Sermon Bible Commentary
Psalms 90:9
No part of the ancient Scriptures is less obsolete than this Psalm. It is a picture still true to nature. Human life, viewed generally, has not since brightened up into a scene of joy and triumph. The text seems to express both a necessary fact and a censure. The rapid consumption of our years, their speedy passing away, is inevitable. But they may be spent also in a trifling manner, to little valuable purpose, which would complete the disconsolate reflection on them by the addition of guilt and censure.
I. The instruction supplied by all our years has been to little purpose if we are not become fully aware of one plain fact: that which was expressed in our Lord's sentence, "Without Me ye can do nothing;" in other words, that it is only through the medium of God that we can effectually attempt any of the most important things, because we have a nature that is unadapted to them, repugnant to them, revolts from them. Therefore, if during the past year we failed in the essential point of imploring the Divine Spirit to animate us, well might we fail in the rest.
II. Sentiments of a grateful kind should be among the first to arise in every one's meditation on the past year. If we have no right estimate and feeling for the past mercies of God, how are we to receive present and future ones with a right feeling? For future duty we shall want to have motives. Think, if all the force that should be motive could be drawn, in the form of gratitude, from one year's mercies of God and, as it were, converged to a point, what a potent motive that would be! We have to look back over the year to collect this force.

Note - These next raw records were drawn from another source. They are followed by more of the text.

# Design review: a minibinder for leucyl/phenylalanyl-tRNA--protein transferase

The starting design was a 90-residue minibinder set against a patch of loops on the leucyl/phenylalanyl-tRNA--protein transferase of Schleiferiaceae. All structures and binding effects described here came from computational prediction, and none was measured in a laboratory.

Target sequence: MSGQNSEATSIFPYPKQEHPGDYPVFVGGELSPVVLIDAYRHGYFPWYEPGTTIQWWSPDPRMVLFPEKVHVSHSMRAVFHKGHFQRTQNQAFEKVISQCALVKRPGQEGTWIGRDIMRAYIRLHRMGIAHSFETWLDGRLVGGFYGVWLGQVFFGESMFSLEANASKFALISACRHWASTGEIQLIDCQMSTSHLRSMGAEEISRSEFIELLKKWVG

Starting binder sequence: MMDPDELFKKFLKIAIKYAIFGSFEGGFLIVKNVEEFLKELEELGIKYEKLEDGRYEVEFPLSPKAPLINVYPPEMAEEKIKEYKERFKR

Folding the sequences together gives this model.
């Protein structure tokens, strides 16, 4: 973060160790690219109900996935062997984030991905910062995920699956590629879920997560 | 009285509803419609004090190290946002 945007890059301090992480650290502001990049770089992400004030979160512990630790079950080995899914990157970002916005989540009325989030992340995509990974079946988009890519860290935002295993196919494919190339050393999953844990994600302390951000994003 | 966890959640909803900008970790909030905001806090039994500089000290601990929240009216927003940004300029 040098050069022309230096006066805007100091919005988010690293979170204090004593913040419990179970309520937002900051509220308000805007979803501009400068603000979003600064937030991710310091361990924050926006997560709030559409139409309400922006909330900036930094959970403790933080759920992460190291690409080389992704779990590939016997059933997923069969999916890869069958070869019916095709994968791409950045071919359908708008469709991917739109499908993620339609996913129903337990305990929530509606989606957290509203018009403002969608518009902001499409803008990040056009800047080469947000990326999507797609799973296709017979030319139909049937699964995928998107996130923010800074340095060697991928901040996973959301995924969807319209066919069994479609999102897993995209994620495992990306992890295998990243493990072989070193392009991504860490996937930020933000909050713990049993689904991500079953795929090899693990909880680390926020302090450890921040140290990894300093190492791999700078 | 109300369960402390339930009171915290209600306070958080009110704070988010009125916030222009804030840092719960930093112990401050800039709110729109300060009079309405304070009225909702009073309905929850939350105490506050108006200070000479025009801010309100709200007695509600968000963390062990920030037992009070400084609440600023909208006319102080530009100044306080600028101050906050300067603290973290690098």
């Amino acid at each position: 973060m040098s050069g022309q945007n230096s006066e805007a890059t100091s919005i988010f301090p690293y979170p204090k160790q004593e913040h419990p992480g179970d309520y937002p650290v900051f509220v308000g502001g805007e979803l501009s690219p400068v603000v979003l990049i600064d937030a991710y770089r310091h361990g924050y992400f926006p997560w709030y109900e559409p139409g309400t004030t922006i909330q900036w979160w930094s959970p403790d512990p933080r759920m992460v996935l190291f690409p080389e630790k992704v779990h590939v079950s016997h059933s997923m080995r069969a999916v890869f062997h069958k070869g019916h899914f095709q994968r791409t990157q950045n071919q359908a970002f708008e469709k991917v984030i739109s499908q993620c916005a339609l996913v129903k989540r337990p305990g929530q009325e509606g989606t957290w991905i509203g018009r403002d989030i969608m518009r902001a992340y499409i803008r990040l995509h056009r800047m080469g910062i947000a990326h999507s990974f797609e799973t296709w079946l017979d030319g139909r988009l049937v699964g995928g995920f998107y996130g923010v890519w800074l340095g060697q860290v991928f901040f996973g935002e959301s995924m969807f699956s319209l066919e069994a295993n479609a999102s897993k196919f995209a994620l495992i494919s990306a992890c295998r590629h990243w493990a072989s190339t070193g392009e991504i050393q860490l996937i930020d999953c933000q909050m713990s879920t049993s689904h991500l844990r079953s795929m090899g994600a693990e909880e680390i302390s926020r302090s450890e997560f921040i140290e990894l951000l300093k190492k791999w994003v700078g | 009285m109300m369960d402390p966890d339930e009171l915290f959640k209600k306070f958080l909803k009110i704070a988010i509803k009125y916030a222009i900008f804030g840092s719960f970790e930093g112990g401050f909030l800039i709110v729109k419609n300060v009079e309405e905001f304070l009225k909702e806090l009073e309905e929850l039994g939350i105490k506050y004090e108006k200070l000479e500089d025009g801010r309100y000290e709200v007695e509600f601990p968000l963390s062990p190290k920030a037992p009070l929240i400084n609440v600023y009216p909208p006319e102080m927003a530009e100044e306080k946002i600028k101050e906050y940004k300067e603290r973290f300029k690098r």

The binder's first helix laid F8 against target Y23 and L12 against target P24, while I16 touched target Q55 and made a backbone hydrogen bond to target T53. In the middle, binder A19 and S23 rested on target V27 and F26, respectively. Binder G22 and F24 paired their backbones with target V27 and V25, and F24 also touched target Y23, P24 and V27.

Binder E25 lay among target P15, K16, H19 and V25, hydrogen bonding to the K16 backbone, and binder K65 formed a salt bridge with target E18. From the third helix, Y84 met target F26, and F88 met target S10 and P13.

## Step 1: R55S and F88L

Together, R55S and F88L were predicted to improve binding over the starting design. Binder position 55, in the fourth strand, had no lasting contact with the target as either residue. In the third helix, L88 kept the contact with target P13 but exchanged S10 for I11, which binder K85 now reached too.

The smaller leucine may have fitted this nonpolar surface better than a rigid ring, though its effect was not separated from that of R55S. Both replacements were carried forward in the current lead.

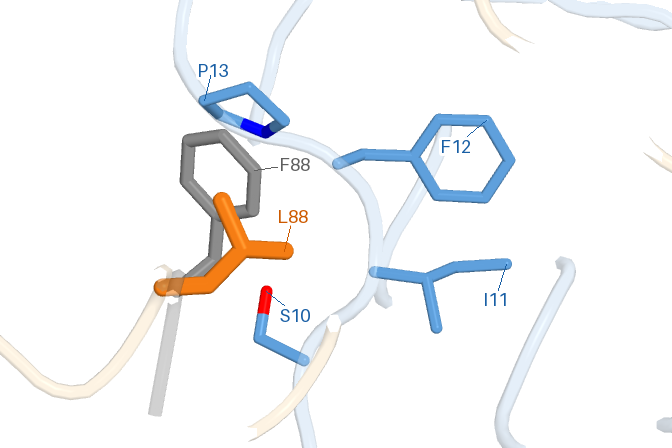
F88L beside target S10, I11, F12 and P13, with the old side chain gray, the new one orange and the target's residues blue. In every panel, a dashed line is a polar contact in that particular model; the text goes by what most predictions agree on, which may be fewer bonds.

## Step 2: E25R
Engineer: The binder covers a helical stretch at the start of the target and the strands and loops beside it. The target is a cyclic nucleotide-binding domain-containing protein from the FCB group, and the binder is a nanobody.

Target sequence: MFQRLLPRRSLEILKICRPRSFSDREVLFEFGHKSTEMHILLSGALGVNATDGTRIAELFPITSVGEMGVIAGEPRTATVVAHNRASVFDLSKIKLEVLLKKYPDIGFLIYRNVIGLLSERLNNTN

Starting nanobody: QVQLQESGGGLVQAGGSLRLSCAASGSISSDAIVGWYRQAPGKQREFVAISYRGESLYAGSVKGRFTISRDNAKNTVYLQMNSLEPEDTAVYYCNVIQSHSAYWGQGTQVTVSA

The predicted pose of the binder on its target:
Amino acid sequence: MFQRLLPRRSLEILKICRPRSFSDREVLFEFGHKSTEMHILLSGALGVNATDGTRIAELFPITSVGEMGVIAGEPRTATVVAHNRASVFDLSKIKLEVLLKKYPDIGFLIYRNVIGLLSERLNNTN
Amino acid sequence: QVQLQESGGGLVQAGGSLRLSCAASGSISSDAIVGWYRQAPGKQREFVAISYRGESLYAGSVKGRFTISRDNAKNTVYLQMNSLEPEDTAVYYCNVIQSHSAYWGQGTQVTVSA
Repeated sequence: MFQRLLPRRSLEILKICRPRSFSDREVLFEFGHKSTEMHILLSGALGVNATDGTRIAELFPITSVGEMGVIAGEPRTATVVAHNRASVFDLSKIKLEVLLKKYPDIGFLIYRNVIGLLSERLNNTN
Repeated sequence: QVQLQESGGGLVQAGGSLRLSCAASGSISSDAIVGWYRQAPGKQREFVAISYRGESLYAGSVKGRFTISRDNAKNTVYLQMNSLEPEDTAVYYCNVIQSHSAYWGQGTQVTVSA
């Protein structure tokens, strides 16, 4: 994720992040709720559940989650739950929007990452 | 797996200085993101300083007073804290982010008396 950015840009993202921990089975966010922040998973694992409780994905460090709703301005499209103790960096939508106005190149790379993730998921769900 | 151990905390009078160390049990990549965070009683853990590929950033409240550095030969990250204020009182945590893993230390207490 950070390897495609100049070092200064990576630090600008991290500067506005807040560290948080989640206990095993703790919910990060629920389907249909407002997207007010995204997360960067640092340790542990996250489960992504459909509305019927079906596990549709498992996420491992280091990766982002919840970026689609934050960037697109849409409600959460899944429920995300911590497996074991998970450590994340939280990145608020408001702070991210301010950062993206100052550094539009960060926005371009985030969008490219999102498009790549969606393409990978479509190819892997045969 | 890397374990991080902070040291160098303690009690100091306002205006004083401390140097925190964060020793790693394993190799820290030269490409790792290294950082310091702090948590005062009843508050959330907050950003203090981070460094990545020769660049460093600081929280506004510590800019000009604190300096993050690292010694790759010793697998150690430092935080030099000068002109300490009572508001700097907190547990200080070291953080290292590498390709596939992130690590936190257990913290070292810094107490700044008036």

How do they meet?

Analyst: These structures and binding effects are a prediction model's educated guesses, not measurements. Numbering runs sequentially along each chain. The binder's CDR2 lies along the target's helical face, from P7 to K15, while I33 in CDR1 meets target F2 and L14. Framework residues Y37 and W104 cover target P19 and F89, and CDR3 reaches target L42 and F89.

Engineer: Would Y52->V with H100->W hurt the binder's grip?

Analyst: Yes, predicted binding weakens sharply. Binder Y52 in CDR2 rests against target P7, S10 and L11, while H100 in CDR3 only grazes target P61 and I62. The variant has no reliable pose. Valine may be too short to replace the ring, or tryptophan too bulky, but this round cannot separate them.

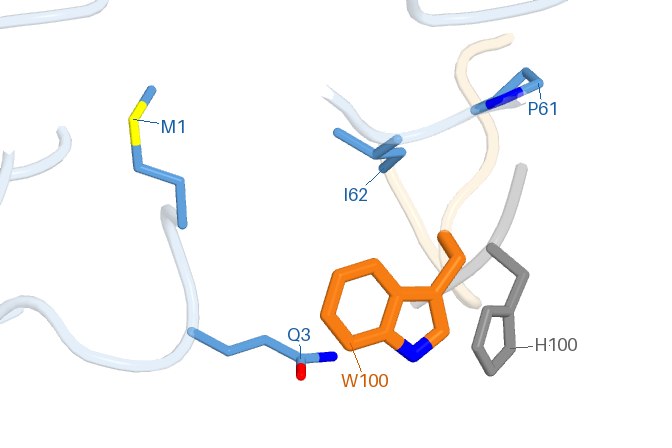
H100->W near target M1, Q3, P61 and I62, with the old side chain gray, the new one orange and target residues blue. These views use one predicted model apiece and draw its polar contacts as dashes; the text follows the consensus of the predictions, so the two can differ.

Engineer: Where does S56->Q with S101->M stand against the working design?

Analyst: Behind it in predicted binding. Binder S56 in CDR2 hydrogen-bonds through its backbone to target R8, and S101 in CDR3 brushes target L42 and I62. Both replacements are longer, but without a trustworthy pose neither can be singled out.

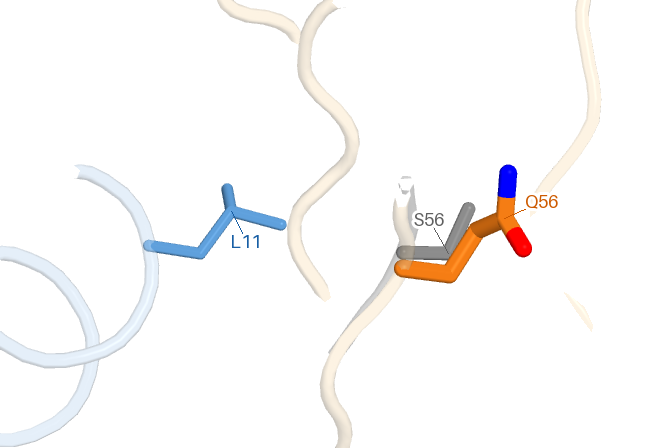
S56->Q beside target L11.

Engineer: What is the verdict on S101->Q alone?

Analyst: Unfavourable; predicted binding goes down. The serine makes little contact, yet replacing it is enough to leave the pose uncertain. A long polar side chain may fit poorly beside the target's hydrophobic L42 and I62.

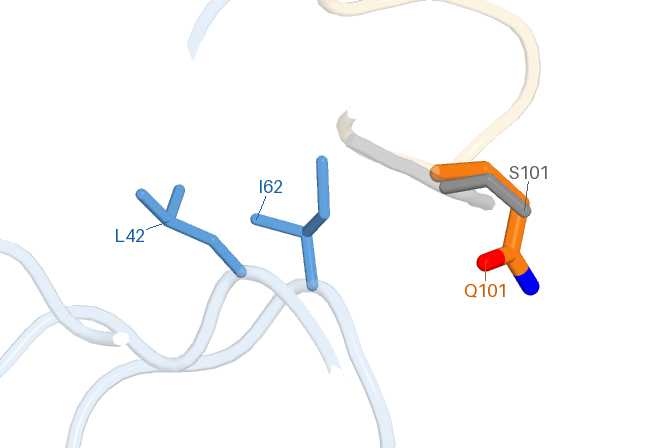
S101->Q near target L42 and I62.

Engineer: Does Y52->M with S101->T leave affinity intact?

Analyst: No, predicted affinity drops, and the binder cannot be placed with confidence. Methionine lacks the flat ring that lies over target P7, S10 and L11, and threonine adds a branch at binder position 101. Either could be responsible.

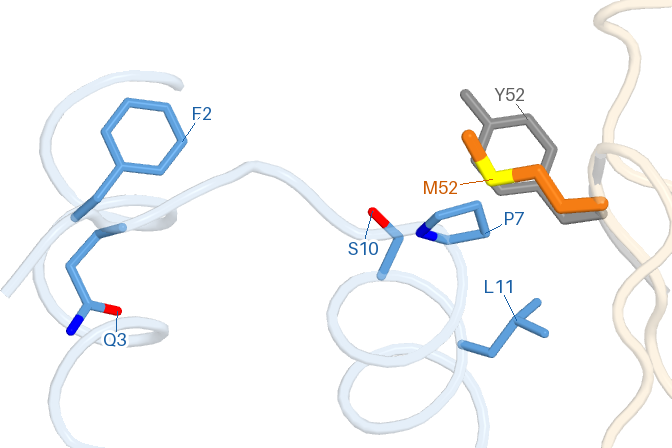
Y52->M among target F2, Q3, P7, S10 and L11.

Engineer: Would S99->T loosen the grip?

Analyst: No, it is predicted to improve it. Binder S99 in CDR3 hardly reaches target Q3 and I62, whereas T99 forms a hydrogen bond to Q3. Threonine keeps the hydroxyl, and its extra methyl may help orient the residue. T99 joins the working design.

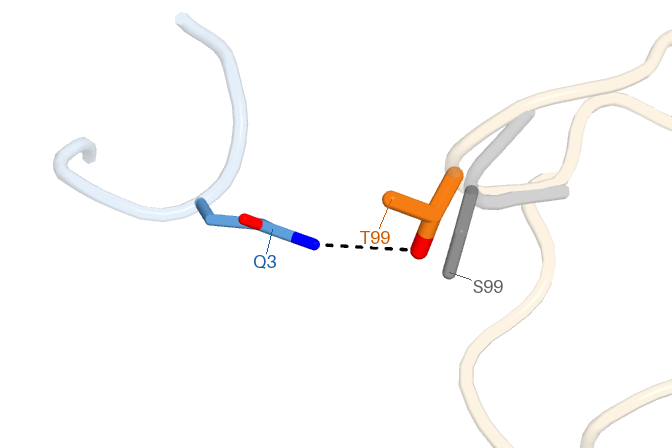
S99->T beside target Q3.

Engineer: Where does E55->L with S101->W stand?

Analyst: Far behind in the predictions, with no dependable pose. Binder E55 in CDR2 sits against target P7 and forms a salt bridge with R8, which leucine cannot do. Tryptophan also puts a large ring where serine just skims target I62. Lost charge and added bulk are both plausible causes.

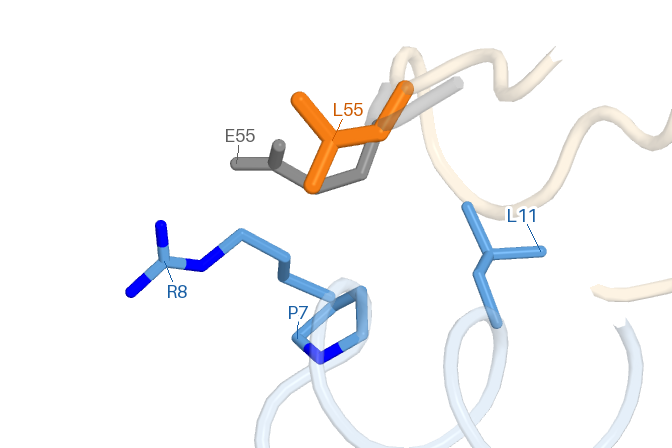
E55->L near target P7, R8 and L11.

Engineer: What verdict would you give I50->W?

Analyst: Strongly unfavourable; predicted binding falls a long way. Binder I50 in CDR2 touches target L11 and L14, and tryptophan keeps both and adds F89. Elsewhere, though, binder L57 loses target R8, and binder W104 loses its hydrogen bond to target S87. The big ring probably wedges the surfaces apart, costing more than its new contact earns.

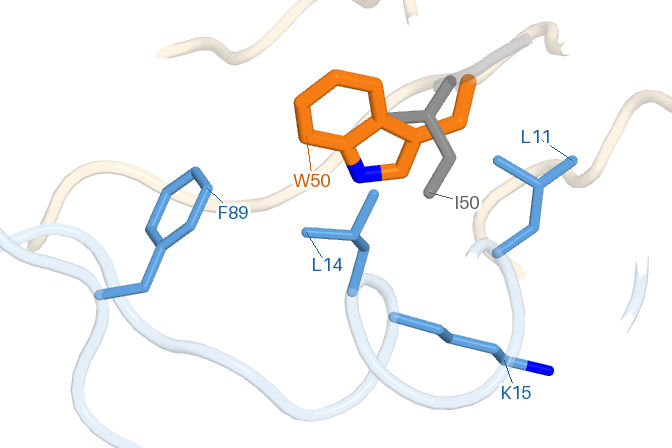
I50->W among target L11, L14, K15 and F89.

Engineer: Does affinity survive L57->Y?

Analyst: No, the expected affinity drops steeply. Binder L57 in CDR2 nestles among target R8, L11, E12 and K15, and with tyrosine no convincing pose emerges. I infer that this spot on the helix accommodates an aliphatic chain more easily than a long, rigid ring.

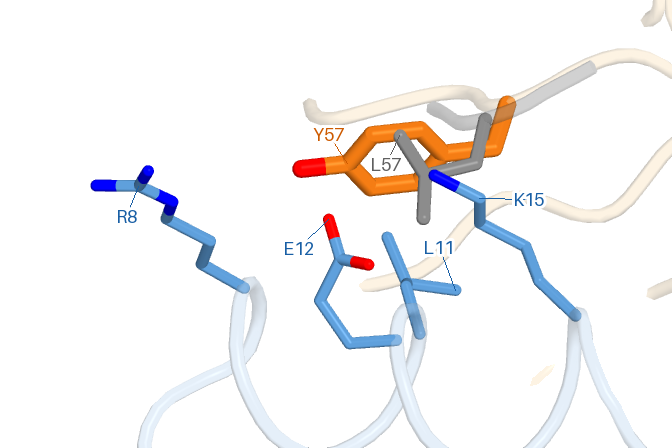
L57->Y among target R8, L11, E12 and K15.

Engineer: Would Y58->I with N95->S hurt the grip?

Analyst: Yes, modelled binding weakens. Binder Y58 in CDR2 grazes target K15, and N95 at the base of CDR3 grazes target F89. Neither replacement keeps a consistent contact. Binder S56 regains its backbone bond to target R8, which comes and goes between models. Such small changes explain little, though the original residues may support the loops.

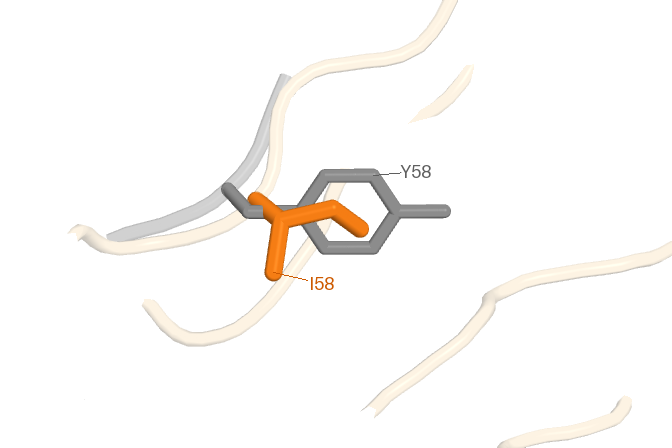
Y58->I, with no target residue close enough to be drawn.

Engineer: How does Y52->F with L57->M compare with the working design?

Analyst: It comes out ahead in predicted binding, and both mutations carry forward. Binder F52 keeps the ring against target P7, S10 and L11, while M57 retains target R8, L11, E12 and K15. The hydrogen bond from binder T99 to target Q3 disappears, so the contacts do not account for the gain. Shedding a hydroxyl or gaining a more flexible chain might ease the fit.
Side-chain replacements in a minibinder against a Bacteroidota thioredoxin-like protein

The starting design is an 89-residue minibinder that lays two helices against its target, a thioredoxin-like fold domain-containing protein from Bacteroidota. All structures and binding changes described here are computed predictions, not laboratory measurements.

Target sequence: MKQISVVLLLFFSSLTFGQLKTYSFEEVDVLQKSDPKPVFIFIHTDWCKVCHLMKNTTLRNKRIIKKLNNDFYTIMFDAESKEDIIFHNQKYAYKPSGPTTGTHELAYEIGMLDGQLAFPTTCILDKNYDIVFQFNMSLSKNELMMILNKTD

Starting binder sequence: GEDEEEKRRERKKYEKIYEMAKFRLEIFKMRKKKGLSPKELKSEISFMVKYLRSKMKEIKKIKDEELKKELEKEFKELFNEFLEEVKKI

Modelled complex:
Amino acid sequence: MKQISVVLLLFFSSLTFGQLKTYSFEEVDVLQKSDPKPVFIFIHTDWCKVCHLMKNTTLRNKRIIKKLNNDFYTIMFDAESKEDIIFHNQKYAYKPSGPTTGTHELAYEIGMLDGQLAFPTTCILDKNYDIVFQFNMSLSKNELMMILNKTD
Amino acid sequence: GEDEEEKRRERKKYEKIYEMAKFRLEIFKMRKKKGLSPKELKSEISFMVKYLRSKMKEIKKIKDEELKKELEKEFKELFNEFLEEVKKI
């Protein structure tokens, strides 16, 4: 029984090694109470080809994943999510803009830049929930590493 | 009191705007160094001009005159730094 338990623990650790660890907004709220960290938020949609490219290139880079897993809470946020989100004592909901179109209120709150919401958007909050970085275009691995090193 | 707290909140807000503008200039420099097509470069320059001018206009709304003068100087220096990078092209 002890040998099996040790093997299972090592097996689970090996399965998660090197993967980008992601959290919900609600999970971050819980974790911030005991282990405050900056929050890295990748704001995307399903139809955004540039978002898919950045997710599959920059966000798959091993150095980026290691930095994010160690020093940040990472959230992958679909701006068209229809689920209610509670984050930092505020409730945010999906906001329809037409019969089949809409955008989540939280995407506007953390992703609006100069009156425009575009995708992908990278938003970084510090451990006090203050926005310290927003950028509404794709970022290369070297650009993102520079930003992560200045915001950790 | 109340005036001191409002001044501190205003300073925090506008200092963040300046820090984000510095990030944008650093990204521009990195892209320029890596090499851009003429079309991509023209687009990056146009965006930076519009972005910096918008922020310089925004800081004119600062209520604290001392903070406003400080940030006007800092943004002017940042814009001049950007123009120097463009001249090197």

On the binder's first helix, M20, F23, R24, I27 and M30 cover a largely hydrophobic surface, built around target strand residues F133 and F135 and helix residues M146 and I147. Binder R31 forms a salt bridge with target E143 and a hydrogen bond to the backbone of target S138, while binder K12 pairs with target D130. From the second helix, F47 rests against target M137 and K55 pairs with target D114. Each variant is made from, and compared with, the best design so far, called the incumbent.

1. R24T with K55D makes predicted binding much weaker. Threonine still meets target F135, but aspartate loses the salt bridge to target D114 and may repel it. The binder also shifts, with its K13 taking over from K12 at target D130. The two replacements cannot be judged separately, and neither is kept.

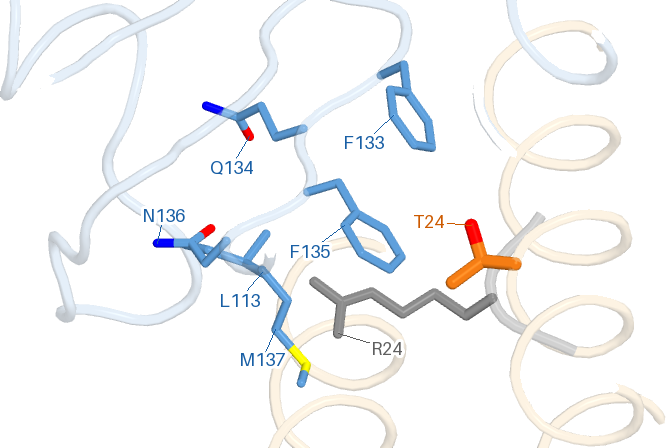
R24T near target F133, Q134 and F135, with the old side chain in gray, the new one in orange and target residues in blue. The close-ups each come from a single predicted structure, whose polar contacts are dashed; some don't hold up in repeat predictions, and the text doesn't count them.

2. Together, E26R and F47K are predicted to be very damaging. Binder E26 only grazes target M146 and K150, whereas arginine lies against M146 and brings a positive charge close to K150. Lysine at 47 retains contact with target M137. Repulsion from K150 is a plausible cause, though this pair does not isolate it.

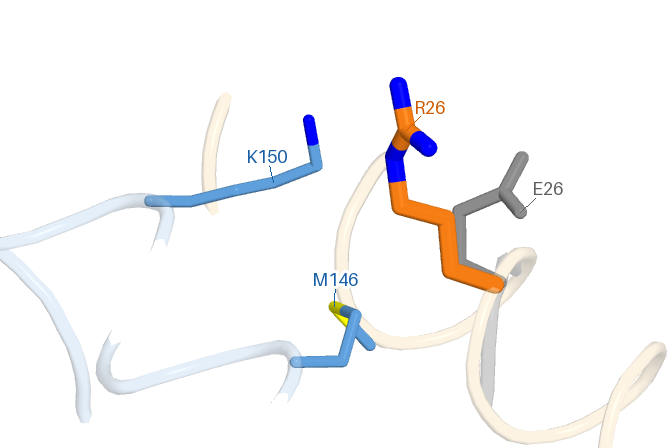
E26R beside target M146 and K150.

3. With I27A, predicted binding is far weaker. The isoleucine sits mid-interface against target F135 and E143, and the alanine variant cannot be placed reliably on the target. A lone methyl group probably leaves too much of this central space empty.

III. Another consideration is that our last year has added to an irrevocable account. It has passed into the record of heaven, into the memory of God.
IV. Our year has been parallel to that of those persons who have made the noblest use of it. Why were the day, the week, the month, of less value in our hands than in theirs?
V. Another reflection may be on our further experience of mortal life and the world. We have seen it, tried it, judged it, thus much longer. Our interest upon it is contracted to so much narrower a breadth. At first we held to life by each year of the whole allotment; but each year withdrawn cut that tie, like the cutting in succession of each of the spreading roots of a tree. There should in spirit and feeling be a degree of detachment in proportion.
VI. The year departed may admonish us of the strange deceptiveness, the stealthiness, of the flight of time. Each period and portion of time should be entered on with emphatically imploring our God to save us from spending it in vain.
J. Foster, Lectures,1st series, p. 292.
References: Psalms 90:9. Preacher's Monthly,vol. vi., p. 354; A. Raleigh, From Dawn to the Perfect Day,p. 379; R. D. B. Rawnsley, Sermons in Country Churches,1st series, p. 299.